Europe’s energy crisis deepened on Wednesday, with natural gas futures in Europe and the U.K. soaring by double digits, while a fire at a electricity converter station that connected France to England.
October Title Transfer Facility (TTF) natural gas futures in the Netherlands— the European benchmark — jumped to 72.195 euros per megawatt hour (MWh) on Wednesday, a new record and a nearly 10% gain on the day, while U.K. natural gas futures surged around 10% to 181.42 pence a therm, also a new high.

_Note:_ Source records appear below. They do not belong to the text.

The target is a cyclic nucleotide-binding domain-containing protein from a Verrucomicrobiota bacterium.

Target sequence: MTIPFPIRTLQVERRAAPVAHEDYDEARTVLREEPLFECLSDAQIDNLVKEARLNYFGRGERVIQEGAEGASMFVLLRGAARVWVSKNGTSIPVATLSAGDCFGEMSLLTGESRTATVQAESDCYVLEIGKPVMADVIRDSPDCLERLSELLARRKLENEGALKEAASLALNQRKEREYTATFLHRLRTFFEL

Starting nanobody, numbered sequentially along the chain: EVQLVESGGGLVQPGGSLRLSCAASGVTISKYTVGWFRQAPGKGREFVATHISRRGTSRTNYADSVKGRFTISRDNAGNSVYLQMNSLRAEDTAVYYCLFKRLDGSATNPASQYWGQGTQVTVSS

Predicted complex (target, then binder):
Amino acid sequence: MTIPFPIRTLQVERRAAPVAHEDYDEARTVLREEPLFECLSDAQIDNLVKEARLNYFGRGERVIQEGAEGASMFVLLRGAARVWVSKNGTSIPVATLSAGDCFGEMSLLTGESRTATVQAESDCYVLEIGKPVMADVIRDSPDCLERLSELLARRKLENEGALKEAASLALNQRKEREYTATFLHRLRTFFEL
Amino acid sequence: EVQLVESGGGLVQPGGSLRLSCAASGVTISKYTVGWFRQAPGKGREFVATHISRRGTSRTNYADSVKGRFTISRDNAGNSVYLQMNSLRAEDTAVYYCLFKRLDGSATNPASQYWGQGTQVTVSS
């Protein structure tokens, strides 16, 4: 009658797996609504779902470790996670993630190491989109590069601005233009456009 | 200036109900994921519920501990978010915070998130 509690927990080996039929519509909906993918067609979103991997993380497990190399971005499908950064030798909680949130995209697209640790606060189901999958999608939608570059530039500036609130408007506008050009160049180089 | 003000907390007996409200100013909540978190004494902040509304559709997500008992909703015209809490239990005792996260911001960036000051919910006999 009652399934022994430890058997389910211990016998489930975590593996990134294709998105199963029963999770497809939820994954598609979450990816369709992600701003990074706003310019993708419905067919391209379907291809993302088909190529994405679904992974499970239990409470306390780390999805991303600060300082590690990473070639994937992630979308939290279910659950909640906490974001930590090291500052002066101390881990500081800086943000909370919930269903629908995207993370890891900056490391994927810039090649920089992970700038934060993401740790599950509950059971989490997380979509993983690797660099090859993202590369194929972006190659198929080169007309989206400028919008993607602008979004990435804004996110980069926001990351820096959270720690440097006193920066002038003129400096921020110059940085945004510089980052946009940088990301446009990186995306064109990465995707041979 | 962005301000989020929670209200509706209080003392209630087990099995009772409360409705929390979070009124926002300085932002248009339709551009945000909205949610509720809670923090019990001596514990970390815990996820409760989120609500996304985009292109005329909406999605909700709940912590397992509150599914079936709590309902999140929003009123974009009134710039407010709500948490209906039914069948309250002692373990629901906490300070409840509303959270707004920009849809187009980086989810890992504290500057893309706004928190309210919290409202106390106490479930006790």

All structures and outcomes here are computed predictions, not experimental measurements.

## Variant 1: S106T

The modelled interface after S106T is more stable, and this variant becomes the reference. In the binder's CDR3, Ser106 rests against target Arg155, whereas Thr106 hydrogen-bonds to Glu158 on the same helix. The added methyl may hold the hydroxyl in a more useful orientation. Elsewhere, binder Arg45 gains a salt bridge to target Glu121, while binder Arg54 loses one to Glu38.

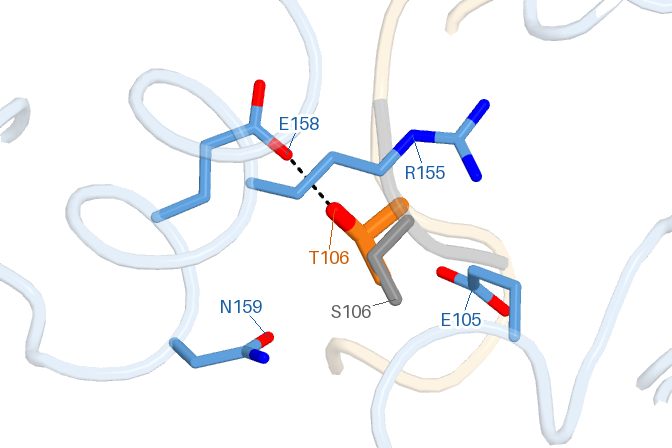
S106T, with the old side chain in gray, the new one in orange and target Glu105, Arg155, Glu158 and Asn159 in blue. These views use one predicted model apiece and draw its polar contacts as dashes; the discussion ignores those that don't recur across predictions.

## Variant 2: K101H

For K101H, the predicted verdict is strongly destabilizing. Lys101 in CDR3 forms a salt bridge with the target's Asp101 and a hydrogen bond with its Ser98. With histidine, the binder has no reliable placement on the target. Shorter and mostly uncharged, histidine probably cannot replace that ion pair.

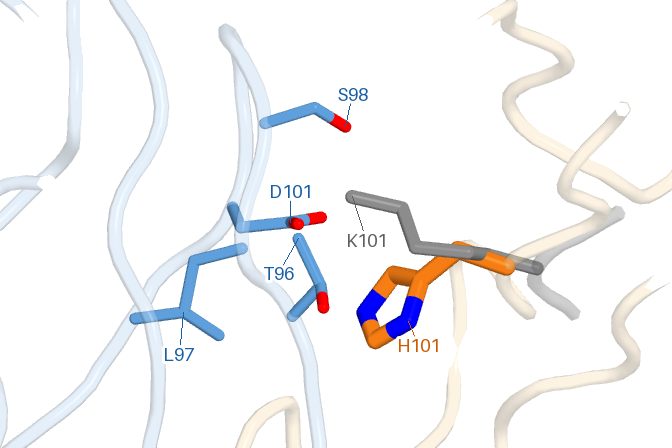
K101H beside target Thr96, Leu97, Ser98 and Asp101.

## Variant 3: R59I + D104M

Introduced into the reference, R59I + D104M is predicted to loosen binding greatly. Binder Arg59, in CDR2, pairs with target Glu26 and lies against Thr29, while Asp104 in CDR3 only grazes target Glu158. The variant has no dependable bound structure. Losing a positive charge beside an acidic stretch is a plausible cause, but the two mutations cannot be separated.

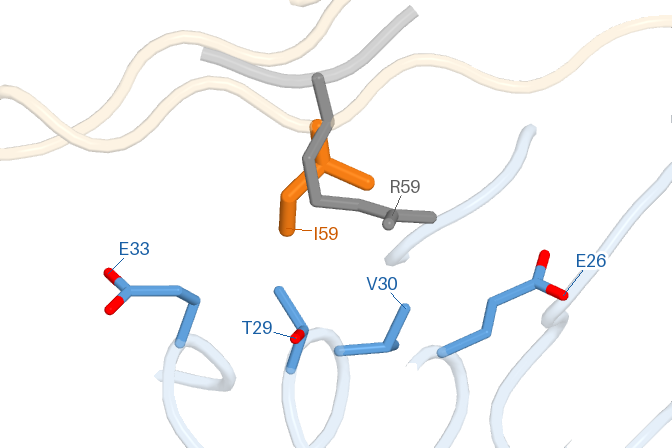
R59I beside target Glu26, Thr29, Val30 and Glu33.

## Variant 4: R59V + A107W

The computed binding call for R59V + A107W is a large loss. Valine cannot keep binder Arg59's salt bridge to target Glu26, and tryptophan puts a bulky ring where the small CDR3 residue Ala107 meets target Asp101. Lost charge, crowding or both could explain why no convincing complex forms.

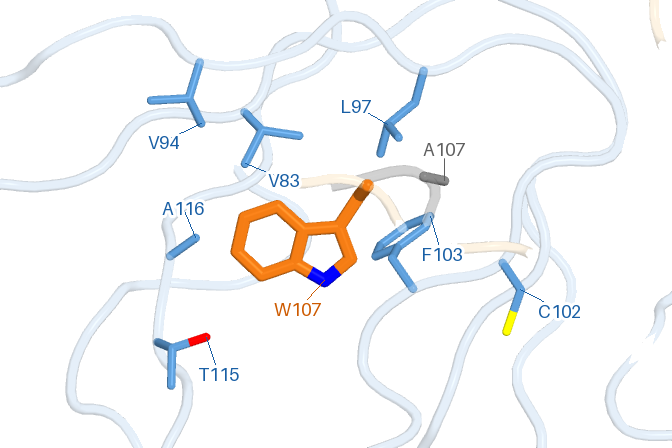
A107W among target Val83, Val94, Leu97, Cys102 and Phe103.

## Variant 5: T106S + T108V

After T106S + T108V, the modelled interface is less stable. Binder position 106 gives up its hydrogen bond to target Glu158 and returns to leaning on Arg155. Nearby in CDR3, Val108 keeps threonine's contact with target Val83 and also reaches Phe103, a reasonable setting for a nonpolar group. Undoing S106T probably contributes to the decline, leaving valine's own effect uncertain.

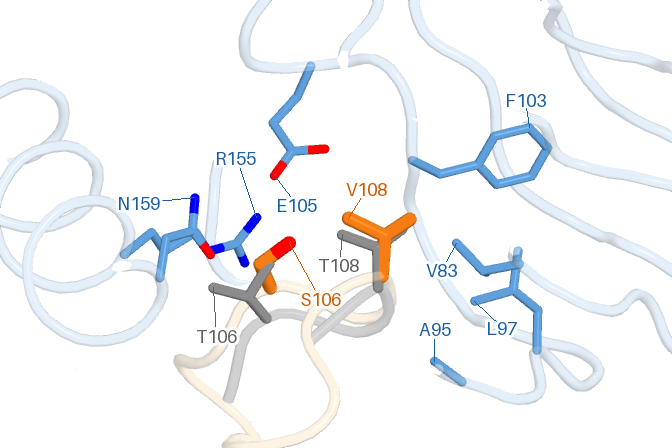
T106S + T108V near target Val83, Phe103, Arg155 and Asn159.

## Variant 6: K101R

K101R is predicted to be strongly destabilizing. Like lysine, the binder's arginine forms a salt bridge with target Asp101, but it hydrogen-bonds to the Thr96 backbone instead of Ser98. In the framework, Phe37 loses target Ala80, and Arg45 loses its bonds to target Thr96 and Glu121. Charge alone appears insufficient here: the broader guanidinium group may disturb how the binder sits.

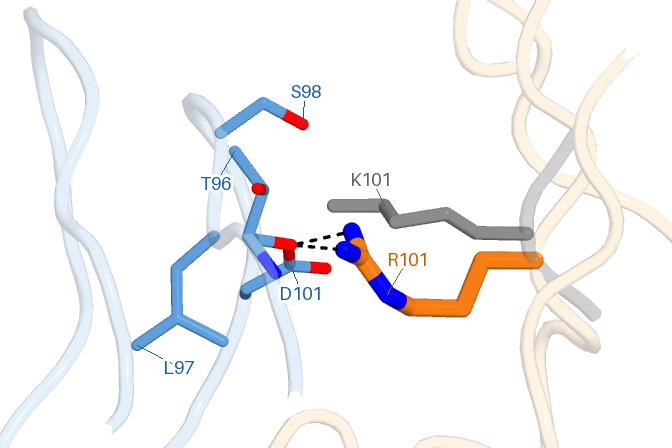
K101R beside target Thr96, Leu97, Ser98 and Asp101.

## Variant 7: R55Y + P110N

European benchmark natural gas prices have soared 287% year to date, driven by a shortage of supplies from Russia, which is using more of its own natural gas; a lack of U.S. supply due to hurricanes disrupting refineries; a heat wave in the U.K. and elsewhere that has disrupted wind power; and hurricanes knocking out supplies from the U.S. Gulf of Mexico.
As some pointed out, the crude equivalent for Dutch natural gas prices is now exceeding the highs seen for Brent oil BRN00, +3.07% during 2008. Shortages of natural gas across Europe have triggered sharp gains in power prices for consumers across the continent and the U.K., as well as forcing up coal and carbon emissions prices.
To cope with electricity bills that have been surging in Spain since the summer, for example, customers have been doing laundry at midnight and other nonpeak hours and trying to trim usage overall. Under pressure to reduce those bills, the Spanish government recently drew up a plan to raid the “extraordinary profits” and tax cuts of the country’s energy companies, who have vowed to fight back.
Shares of Spain’s Iberdrola IBE, -4.37%, Endesa ELE, -5.36%, Portugal’s EDP EDP, -2.55% and were all down by 3% or more on Wednesday. The electricity sector was one of the weakest sectors in Europe, with the Stoxx Europe 600 index SXXP, -0.40% sliding 0.5% to 465.39.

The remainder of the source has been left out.